Released: 24th August
Seen: 26th August

John McAfee was one of the most wildly fascinating people to ever walk the earth. His initial fame came from his work in computers, he’s the man who created the McAfee virus protection software that’s possibly running on the very device you’re reading this review on. so he has made a considerable impact on many lives… he was also accused of the murder of his neighbour in Belize, went on the run to Guatemala to avoid the charges, was extradited to the US, ran for president twice, was charged with tax evasion, fled the US and went to Spain in order to avoid those specific charges and was later found dead in his cell from an apparent suicide that may have been a murder or he faked his own death, who the hell knows. It’s a wild story that could make for a truly insane documentary… and Running With The Devil is certainly insane, just not sure how good it is. 

Running with the Devil: The Wild World of John McAfee begins with the simple premise that a film crew was actually secretly travelling with John as he kept running from the cops, capturing how he tried to keep a low profile and his many run-ins with the law along the way. Presenting the raw footage of that experience, Running with the Devil is intermittently interrupted by talking head interviews with the crew that went with John along with his partner and a ghostwriter who all either detail what the experience of being on the run with John felt like or fill in the blanks of some elements of his wild personality/history. Running with the Devil culminates with a very brief description of his eventual final arrest and ‘suicide’, leading the audience to ask what elements of the man’s life were even real and what parts were just a crazy man showboating.

Conceptually there is something kind of fascinating going on here, the first-hand exploration of a wanted fugitive who is nothing short of genuinely insane. There is nothing fake about the reality this crew went through, John McAfee was really on the run from the law and dragged a real documentary crew along with him to witness him as he changed disguises, tried to bribe customs officers and dealt with various police officers and all of that is genuinely fascinating. Often in this kind of documentary, they’ll have people describe how someone ran from the cops and maybe do a cheesy re-enactment but here we get to just see it for real, automatically giving Running with the Devil something unique to work with.

Running with the Devil: The Wild World of John McAfee (2022)
Running with the Devil: The Wild World of John McAfee (2022)

What makes Running with the Devil even more fascinating is that John McAfee himself was an insanely strange person, the kind of man who would gleefully boast about who he was and that he was on the run to anyone who would talk to him for a few seconds.
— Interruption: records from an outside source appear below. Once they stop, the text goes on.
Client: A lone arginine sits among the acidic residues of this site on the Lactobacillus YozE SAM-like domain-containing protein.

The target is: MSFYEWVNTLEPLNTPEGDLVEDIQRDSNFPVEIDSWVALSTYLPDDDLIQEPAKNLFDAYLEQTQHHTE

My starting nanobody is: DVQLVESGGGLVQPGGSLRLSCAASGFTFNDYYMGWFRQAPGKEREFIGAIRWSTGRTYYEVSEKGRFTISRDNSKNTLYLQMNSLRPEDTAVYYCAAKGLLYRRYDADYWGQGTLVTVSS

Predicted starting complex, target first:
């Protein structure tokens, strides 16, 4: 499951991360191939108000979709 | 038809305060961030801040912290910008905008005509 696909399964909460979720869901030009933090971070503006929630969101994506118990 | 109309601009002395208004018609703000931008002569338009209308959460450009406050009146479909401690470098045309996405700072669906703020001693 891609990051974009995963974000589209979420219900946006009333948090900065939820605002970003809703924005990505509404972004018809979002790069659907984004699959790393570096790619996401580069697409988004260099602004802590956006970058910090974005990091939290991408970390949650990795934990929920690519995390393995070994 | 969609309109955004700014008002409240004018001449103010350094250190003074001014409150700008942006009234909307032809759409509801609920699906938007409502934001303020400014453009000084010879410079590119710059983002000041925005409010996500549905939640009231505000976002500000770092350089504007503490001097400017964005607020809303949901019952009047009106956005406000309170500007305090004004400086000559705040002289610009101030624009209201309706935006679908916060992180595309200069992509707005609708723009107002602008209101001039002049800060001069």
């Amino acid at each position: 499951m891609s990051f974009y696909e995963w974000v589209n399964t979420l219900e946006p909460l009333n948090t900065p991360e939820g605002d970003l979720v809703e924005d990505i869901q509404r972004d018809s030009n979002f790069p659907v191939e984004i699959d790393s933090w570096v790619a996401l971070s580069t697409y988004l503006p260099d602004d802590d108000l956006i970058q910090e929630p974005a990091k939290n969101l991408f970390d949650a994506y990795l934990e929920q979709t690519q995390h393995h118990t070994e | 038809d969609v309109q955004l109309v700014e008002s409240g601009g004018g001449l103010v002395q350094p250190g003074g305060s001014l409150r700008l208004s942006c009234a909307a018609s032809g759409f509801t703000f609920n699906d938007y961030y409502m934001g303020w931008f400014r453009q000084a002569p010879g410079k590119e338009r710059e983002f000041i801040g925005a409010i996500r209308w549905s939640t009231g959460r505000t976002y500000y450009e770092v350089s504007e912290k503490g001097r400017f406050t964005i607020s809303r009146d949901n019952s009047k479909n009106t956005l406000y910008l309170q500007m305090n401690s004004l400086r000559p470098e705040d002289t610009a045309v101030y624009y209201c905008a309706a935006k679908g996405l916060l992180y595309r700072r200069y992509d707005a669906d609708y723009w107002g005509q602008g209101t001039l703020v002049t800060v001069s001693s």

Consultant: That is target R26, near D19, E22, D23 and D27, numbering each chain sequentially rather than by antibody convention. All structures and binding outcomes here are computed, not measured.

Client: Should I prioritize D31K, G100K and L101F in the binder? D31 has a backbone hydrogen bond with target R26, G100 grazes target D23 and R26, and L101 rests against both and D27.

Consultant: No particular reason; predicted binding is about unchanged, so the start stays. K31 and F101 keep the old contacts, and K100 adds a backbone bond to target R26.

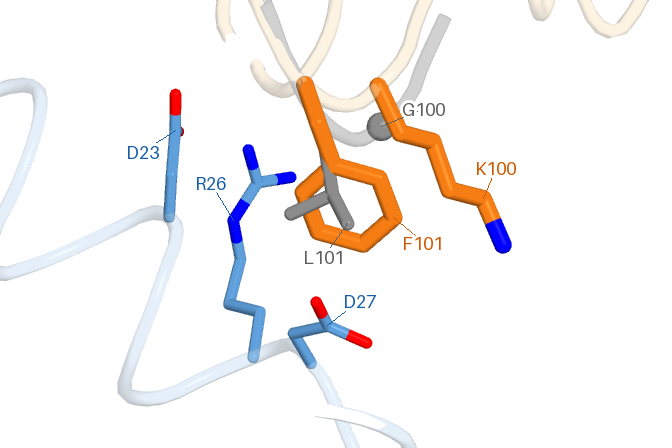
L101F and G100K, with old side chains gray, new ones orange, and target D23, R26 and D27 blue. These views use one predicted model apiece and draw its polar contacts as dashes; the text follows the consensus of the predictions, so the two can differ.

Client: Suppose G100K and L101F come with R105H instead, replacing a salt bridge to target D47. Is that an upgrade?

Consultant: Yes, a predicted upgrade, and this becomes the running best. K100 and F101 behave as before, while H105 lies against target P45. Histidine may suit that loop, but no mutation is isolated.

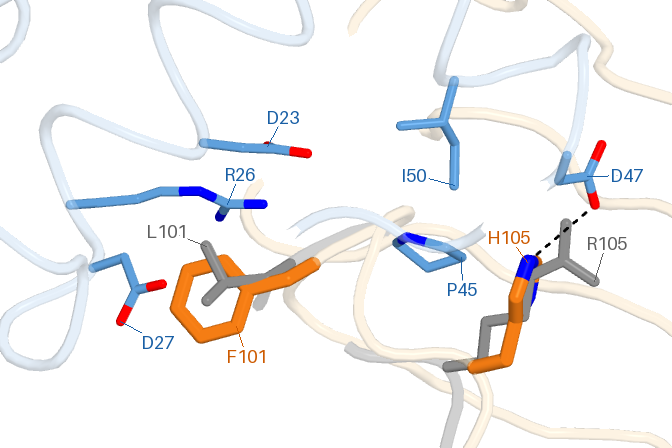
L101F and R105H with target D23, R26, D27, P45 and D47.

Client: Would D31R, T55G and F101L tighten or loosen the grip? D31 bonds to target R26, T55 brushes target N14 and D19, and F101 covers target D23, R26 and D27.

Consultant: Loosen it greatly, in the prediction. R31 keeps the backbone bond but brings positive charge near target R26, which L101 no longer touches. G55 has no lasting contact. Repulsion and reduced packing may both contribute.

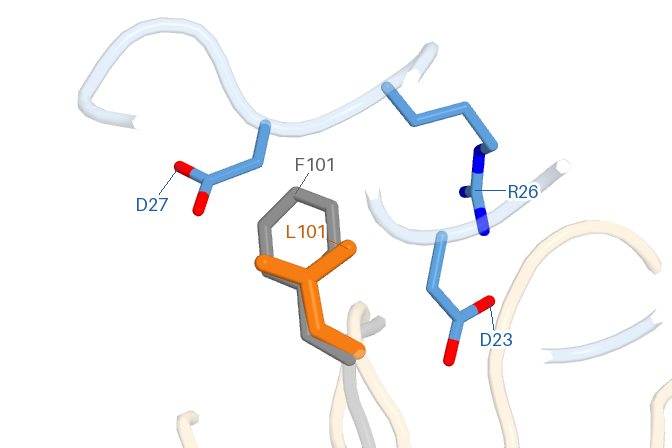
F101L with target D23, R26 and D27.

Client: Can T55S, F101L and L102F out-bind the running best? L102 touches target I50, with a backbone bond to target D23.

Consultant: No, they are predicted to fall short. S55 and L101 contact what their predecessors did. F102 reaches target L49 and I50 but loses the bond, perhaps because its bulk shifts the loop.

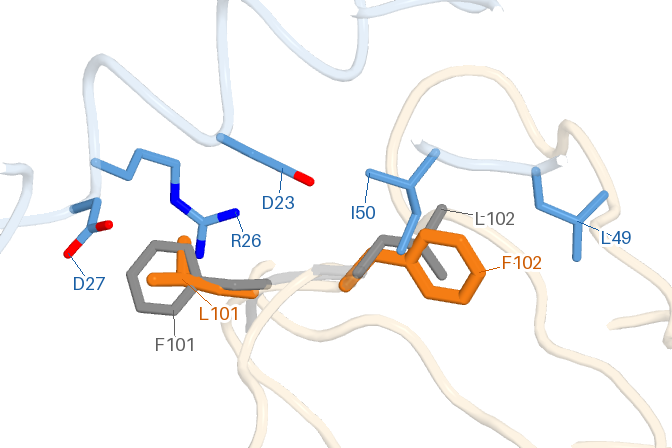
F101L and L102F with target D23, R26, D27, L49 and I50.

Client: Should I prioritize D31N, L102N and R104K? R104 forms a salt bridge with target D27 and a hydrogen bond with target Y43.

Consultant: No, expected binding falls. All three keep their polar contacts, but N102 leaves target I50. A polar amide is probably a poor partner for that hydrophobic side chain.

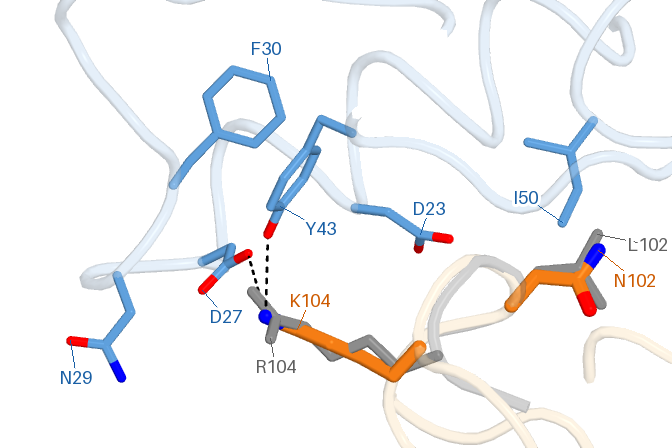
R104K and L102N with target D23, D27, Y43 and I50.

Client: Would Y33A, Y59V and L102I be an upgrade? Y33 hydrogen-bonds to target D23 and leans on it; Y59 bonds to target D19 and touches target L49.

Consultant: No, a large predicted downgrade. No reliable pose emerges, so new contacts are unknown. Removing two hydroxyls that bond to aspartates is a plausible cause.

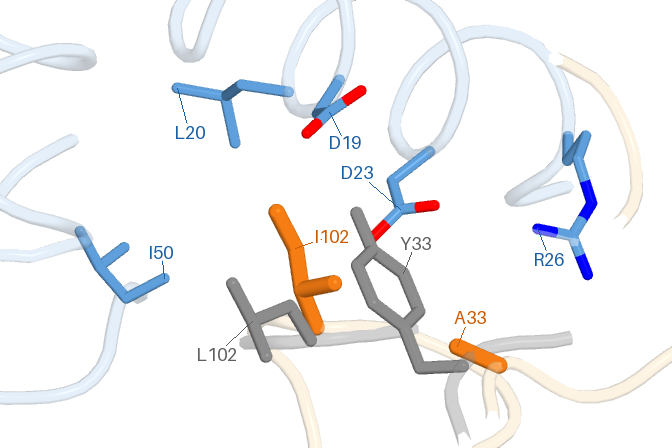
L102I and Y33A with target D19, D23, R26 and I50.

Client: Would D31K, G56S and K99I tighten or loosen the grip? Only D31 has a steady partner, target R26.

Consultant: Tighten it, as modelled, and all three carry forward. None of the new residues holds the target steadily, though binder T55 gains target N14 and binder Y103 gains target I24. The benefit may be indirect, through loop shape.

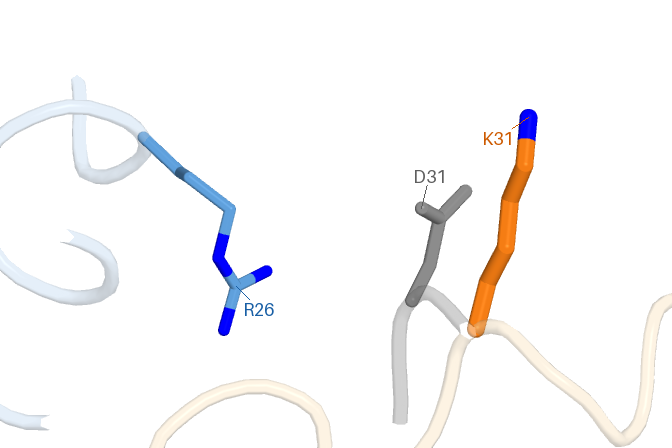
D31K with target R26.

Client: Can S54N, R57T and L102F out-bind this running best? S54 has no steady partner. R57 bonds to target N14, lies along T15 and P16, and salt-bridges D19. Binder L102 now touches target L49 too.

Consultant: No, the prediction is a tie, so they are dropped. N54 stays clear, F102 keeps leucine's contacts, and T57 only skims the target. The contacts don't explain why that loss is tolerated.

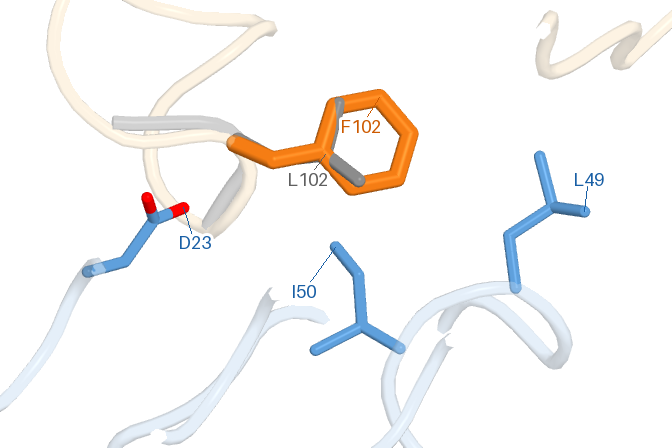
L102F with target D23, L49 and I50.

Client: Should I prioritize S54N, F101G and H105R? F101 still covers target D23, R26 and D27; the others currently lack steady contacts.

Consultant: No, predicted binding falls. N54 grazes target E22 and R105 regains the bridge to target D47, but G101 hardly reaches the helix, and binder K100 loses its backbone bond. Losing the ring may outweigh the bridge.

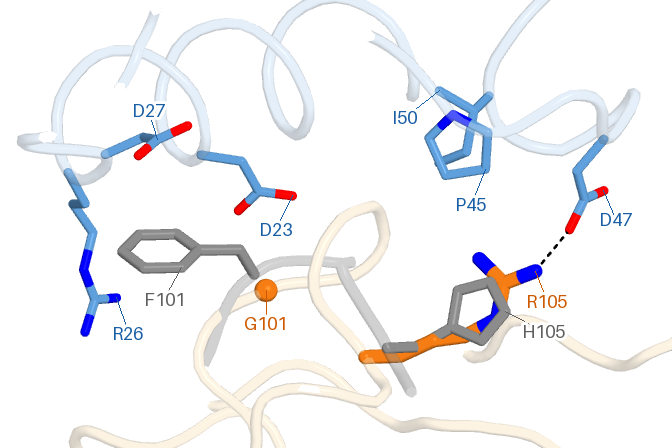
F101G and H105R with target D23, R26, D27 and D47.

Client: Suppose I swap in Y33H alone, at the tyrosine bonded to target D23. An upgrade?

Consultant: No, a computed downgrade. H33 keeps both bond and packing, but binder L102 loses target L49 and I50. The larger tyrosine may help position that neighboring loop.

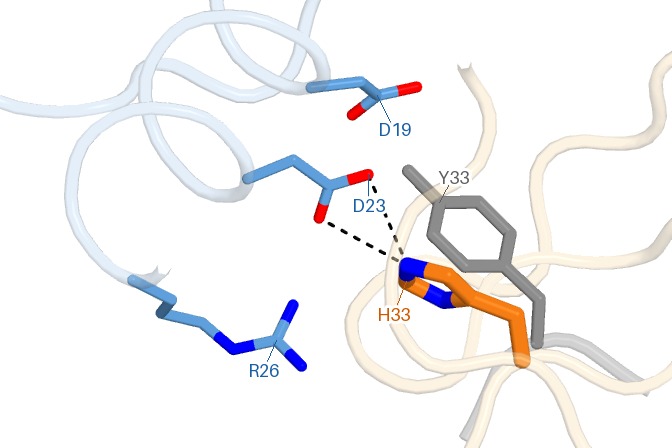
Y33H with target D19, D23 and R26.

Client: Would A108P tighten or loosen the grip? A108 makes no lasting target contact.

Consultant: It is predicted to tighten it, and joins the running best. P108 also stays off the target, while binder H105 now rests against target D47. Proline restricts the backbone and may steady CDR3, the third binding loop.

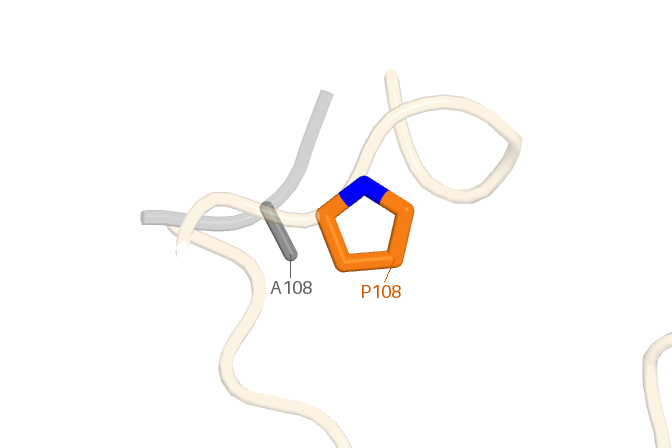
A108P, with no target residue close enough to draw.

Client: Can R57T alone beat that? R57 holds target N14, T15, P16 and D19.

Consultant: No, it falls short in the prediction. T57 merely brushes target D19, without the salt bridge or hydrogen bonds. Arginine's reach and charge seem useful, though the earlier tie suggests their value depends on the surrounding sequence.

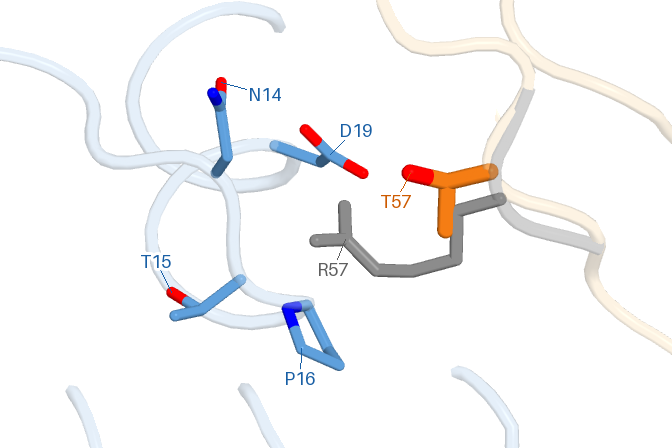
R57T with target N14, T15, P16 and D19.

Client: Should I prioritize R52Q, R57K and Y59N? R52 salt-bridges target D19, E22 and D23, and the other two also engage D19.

He walked around constantly armed, had multiple girlfriends who were either upsettingly close to being underage or were former sex workers who allegedly tried to kill him, lived on a boat for a period of time so he could get away if necessary and lived in constant paranoia. He might not have been a good man, but this is a compelling figure who would make for a fascinating documentary or docuseries… provided that the docuseries was able to make sense of McAfee’s nonsense.

The problem with Running with the Devil is that it’s about as unhinged as McAfee was, barely keeping a decent structure and feeling more like the ramblings of a madman as interpreted by people who ran into him every now and then. It makes for a story that’s hard to follow, we already know that the main person Running with the Devil is talking about is incredibly unreliable as a source of information but the film never dares correct him when he lies. It never really investigates what he’s alleged to have done or why he is how he is, we’re just presented with a madman and asked to follow while the madman does mad things and it ends up creating a piece that’s just hard to care about.

It’s not like it’s impossible to make a compelling documentary about an insane asshole who constantly lies, we all experienced Tiger King at the start of the Pandemic so we have very recent examples of someone making a compelling and compulsively watchable TV series out of someone who is just completely nuts… but that’s not here. Everything is so muddled and misshapen that it’s hard to be shocked by the new revelations that keep coming out about how this man lived his life. Moments that should shock the audience are just kind of glossed over, barely even talked about by the people involved. It’s all surface and because the surface of McAfee was that of a crazy man who was going a million miles a minute, it’s impossible to grasp onto what was actually going on.

Running with the Devil: The Wild World of John McAfee should be a lot better than it is, it’s not like the subject matter isn’t strong enough to make for something worth watching but the problem comes in the presentation. It’s just all over the place, if you go into this expecting to understand John McAfee any better than you did before then you’re going to be disappointed. It doesn’t even really give you an idea about how he evaded the police for so long (Indeed, you might end up wondering how incompetent everyone had to be to let him stay out of prison as long as he did since the man ran for president twice while literally being wanted for murder). The part of this that’s actually interesting is just the fact that someone was trailing McAfee while he was on the run, but that’s not really enough to carry a feature-length documentary.